Os recrutadores de empresas, considerando as cidades dos EUA, devem equilibrar uma compensação entre o tamanho do pool de talentos de IA e sua diversidade racial. Atlanta, Washington D.C., e Los Angeles – embora classificados em posição inferior, nos números 6, 10 e 11, em nosso ranking geral – têm proporções mais altas de talentos negros e hispânicos de IA nos EUA em comparação com as cidades mais bem classificadas dos EUA em geral.

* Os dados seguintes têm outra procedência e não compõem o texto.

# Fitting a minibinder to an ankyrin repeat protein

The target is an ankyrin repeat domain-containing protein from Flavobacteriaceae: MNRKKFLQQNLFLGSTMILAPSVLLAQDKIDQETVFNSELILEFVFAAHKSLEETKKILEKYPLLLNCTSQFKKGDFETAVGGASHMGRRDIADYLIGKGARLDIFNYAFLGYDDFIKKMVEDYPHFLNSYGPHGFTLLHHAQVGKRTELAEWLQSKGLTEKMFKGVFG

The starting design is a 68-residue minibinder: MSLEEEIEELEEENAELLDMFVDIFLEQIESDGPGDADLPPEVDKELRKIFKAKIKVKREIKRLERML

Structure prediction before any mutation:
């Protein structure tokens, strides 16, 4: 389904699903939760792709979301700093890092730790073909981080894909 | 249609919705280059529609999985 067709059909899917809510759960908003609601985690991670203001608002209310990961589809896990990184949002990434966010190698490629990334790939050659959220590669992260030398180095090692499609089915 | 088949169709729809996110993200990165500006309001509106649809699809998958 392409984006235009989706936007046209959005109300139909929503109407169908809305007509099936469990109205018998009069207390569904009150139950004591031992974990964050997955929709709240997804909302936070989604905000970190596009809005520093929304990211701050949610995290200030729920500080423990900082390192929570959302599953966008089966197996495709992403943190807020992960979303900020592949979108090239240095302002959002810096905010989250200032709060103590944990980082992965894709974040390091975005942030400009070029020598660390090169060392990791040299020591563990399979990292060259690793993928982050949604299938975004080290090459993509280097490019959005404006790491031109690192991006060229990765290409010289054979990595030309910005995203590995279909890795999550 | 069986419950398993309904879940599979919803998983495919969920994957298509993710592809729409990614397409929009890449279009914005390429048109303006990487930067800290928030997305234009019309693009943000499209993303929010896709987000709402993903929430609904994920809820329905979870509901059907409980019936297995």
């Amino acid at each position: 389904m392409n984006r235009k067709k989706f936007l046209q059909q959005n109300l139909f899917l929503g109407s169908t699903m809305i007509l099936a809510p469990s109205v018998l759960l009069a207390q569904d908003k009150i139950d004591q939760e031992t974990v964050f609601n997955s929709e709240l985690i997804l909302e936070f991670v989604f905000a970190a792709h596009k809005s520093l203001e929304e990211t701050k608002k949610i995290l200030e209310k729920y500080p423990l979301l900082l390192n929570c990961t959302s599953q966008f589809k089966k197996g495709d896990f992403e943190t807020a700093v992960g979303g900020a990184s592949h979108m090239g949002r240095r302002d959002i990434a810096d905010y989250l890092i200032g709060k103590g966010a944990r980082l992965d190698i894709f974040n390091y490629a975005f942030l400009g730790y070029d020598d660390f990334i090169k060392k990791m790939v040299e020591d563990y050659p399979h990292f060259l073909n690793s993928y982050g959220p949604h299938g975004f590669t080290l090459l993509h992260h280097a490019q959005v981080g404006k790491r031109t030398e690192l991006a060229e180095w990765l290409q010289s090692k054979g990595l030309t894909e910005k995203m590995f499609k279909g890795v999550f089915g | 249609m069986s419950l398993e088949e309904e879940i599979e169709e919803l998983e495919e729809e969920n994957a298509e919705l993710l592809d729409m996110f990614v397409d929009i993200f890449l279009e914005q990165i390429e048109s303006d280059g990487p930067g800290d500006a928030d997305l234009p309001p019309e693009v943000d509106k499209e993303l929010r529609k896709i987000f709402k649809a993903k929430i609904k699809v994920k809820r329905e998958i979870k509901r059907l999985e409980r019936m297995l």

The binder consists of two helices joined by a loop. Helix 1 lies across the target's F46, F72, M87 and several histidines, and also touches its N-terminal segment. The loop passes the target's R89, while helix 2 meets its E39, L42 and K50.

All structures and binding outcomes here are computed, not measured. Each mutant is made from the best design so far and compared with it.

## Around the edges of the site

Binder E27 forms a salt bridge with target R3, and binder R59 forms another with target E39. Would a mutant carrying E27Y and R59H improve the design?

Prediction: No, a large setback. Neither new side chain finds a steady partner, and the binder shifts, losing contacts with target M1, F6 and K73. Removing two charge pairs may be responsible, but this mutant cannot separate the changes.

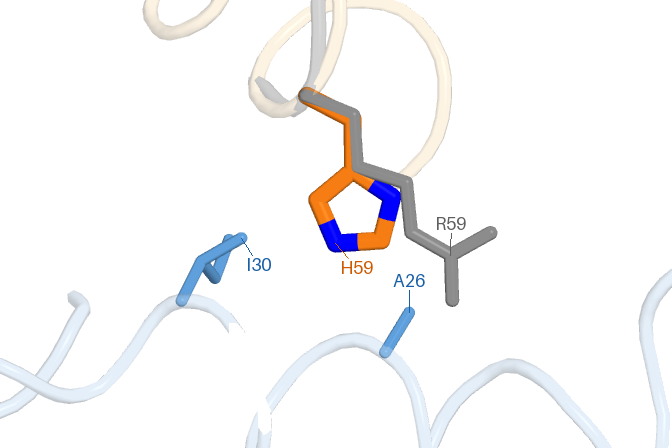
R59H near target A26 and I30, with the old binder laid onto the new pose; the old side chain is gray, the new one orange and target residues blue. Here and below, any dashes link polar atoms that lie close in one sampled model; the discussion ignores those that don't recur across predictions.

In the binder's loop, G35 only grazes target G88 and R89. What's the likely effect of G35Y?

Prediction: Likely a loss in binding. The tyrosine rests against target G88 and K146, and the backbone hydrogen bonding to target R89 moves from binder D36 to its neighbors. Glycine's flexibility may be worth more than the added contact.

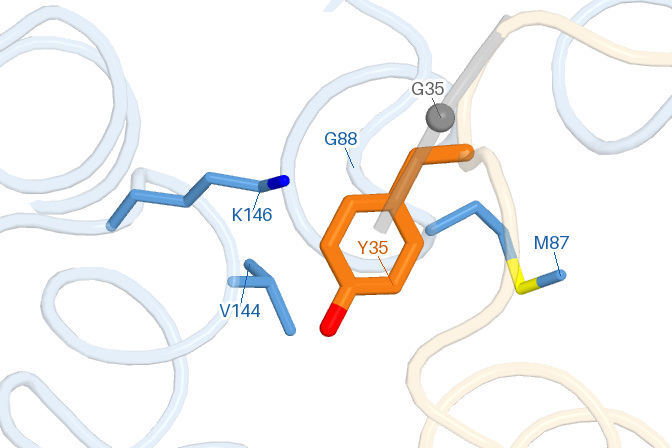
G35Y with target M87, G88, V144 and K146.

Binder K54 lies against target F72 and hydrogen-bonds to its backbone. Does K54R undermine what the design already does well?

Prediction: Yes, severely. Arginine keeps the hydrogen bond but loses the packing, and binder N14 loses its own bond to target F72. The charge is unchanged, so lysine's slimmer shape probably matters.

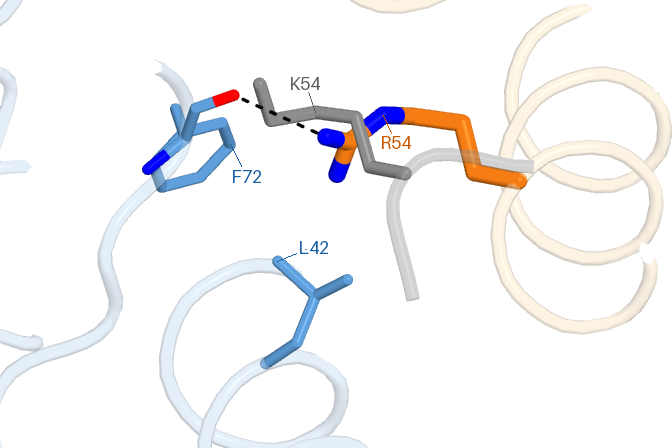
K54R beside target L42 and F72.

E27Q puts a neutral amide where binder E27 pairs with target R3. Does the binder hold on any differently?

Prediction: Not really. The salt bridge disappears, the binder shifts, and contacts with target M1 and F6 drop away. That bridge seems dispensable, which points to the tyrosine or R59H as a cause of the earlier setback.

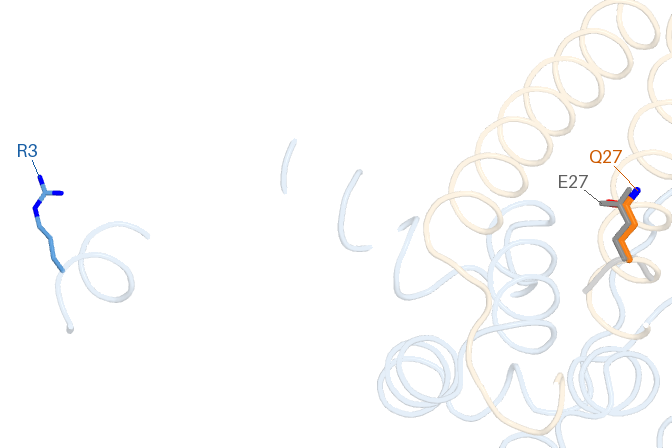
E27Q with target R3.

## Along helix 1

As empresas podem incentivar os governos nacionais a considerar reformas na política de imigração que ajudem a construir grupos de talentos de IA mais diversificados, especialmente nos sistemas universitários. As cidades da UE apresentam um caso crítico em questão. Em geral, a UE defasagens os EUA, Reino Unido e China no número de alunos de graduação STEM em relação à população; enquanto isso, uma grande proporção de seus titulares de pós-graduação STEM e PhDs da UE procuram emprego em outros lugares. Em geral, o mercado de trabalho da UE atrai uma parcela relativamente pequena de talentos internacionais de IA. A UE tem um conjunto adicional de desafios quando se trata de professores: As principais instituições acadêmicas para talentos em IA estão sofrendo com a escassez de professores. Em Alemanha, por exemplo, um professor STEM aconselha 90-100 alunos em média. Maior aceitação de migrantes pode ajudar a aumentar a capacidade e os resultados de IA da UE.

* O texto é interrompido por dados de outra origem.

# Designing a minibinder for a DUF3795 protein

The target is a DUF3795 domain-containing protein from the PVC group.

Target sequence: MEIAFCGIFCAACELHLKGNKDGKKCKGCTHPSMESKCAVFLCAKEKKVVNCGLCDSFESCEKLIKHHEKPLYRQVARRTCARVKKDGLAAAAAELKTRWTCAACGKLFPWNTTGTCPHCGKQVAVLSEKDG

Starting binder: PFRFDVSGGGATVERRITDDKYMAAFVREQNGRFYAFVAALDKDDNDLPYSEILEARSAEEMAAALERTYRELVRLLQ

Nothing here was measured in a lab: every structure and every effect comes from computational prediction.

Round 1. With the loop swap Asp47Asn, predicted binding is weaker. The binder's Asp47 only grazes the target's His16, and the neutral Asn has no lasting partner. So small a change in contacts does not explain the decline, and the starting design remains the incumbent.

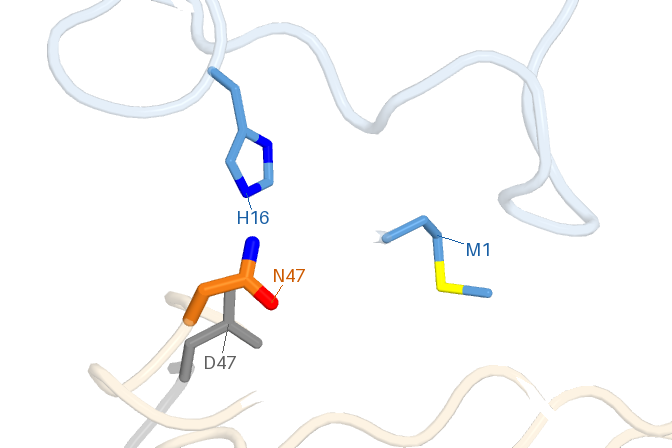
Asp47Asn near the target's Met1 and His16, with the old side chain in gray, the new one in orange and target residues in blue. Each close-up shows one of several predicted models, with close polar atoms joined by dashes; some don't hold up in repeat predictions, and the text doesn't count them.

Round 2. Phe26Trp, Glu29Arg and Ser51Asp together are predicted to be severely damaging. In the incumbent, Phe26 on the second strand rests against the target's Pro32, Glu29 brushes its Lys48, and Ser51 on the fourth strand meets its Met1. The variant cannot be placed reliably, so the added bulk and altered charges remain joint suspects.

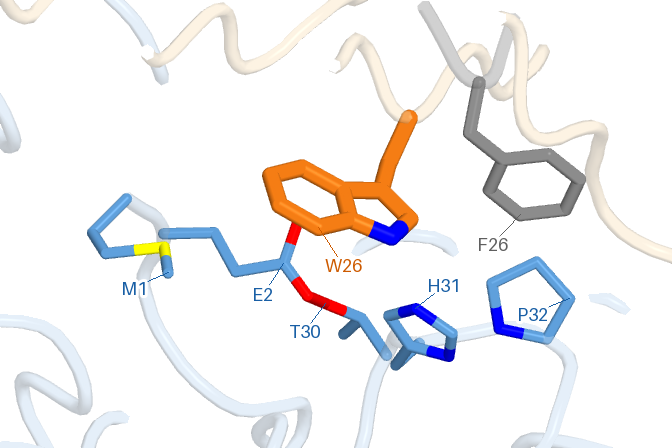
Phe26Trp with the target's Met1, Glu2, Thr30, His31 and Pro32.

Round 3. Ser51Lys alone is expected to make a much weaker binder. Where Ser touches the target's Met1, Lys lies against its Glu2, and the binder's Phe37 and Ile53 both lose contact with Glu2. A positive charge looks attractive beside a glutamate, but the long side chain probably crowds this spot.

As empresas podem colaborar com os governos municipais locais para criar centros vibrantes atraentes para uma força de trabalho de tecnologia. Uma faceta importante de uma estratégia robusta de talentos é ir além do recrutamento, investindo na retenção dos melhores recrutas. Investimentos de empresas e governos para construir instituições cívicas de apoio, amenidades urbanas, incentivos e a marca de uma cidade podem ajudar muito na construção da lealdade. Essas colaborações público-privadas também poderiam complementar as campanhas públicas de um prefeito e do governo municipal para atrair investimentos, trabalhadores de alta renda e empregos. Embora esses investimentos sejam particularmente atraentes para empresas que estabelecem escritórios nas cidades, com trabalho remoto, também é possível que as cidades se tornem ímãs para funcionários que trabalham para uma empresa sediada em outro lugar.

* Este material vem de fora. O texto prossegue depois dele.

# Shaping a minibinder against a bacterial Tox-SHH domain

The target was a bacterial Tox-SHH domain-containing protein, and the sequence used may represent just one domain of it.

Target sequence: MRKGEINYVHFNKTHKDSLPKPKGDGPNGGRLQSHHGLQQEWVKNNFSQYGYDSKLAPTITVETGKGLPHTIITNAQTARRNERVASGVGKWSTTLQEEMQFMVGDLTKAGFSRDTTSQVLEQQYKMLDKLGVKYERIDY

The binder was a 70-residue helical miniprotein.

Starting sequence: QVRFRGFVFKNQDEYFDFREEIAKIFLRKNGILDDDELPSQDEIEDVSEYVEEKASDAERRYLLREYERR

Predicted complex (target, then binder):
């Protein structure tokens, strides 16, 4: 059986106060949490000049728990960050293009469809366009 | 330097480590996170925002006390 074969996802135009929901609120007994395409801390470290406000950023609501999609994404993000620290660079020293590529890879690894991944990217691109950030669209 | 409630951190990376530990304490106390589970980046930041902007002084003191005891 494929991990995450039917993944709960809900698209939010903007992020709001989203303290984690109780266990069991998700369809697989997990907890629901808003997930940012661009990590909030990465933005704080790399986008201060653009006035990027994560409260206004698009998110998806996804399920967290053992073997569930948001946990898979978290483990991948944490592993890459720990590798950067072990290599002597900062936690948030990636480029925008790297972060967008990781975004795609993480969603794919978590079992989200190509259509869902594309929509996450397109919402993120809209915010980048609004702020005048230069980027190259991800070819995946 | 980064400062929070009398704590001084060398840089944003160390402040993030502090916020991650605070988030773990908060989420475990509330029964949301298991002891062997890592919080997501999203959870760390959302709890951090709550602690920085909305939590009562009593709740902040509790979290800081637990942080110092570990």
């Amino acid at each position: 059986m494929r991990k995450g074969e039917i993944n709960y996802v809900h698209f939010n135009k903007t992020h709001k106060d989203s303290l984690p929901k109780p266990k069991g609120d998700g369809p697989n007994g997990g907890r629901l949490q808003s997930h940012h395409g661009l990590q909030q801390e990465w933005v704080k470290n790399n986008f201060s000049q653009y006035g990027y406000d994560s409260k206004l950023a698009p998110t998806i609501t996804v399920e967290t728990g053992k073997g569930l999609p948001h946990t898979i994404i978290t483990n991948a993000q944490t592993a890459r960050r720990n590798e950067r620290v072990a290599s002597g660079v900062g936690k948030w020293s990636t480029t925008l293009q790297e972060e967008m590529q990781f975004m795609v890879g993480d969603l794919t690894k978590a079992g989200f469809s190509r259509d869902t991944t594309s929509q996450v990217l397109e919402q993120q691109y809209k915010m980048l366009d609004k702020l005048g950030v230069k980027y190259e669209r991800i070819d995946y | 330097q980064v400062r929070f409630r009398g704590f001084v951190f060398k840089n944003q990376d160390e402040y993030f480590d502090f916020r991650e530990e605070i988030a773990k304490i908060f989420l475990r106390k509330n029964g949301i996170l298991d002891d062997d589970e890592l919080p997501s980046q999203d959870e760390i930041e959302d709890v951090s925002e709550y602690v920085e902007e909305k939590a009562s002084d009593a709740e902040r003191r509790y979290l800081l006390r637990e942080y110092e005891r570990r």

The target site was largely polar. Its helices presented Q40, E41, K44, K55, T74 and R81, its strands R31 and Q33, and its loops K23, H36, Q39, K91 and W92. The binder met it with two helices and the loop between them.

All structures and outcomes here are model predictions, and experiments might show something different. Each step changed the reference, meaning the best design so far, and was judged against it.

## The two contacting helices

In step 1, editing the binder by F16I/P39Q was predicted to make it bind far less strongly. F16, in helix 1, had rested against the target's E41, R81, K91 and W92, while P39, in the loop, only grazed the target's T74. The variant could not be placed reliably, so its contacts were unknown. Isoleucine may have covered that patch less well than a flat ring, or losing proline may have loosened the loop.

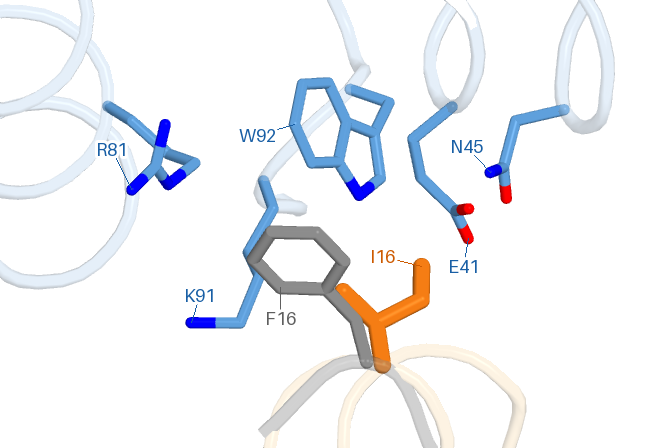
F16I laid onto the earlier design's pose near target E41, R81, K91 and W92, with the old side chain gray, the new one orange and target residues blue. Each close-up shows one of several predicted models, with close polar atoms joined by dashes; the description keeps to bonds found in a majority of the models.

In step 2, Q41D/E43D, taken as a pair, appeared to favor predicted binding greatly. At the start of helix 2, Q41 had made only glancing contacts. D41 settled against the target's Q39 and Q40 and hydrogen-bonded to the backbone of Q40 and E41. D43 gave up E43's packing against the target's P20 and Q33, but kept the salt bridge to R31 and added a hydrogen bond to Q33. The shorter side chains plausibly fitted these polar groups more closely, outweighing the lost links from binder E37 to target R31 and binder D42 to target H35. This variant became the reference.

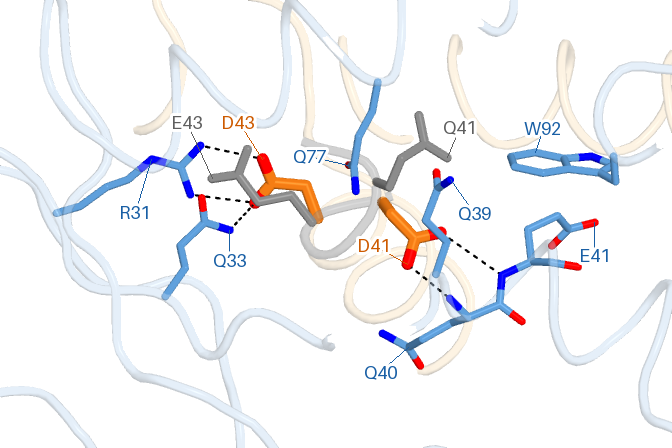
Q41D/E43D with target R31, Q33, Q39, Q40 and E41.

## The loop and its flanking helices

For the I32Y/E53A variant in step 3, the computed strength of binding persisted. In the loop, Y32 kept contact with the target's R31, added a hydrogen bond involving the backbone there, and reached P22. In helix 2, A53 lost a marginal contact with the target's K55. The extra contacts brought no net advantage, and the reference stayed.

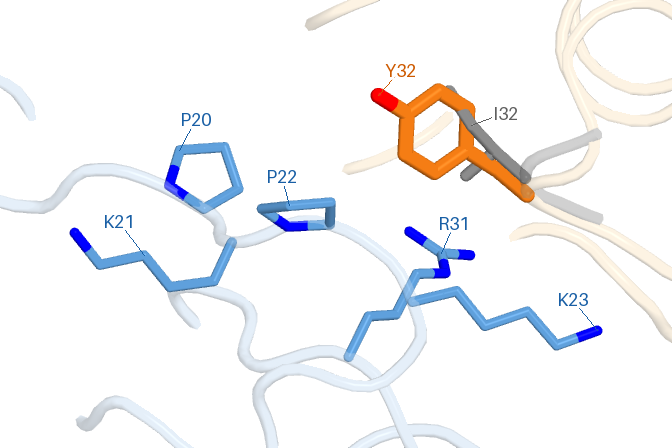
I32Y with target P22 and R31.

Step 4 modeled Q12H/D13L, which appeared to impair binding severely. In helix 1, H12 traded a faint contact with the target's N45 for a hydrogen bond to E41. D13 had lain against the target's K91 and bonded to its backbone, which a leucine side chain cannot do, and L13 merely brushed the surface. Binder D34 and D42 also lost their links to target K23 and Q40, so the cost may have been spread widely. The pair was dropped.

Para que uma tecnologia de uso geral, como a IA, seja bem-sucedida, ela deve adotar aplicativos, dados e, o mais importante, talentos de vários contextos e fontes. Atualmente, há uma escassez de talentos de IA e as empresas precisam pensar amplamente sobre onde recrutar talentos de IA. Adoção da IA da O’Reilly em 2021 na empresa notícias que a escassez de trabalhadores qualificados em IA e a dificuldade em contratar estão no topo da lista de desafios de IA, enquanto o três habilidades mais procuradas no Monster.com estão relacionados à IA.

Não há dúvida de que as empresas devem estender suas pesquisas além das cidades “usuais” – os centros tecnológicos clássicos – para recrutar. Há boas notícias: a busca por talentos em IA também é um conto de 50 cidades e possivelmente até mais. Os pontos de acesso mencionados aqui se beneficiam da promoção de suas cidades à medida que a indústria de IA se amplia. Mas todos nós, como consumidores de produtos de IA e serviços habilitados, também nos beneficiamos de uma tecnologia que se baseia em uma variedade de fontes para produzir novas aplicações tecnológicas livres de preconceitos, proteger as liberdades e trabalhar para todos, em qualquer lugar.

Os autores são gratos a Paul Trueman da Mastercard e Joy Zhang na The Fletcher School da Tufts University.


  • Bhaskar Chakravorti is the Dean of Global Business at The Fletcher School at Tufts University and founding Executive Director of Fletcher’s Institute for Business in the Global Context. He is the author of The Slow Pace of Fast Change.

  • Ajay Bhalla is the President of Cyber & Intelligence (C&I) Solutions for Mastercard. He also sits on the company’s Management Committee and is a Senior Fellow at The Fletcher School’s Council on Emerging Market Enterprises.

  • Ravi Shankar Chaturvedi is the Director of Research, Doctoral Research Fellow for Innovation and Change, and a Lecturer in International Business at Fletcher’s Institute for Business in the Global Context at Tufts University.

  • CF
    Christina Filipovic is the Assistant Research Manager at Digital Planet, The Fletcher School at Tufts University.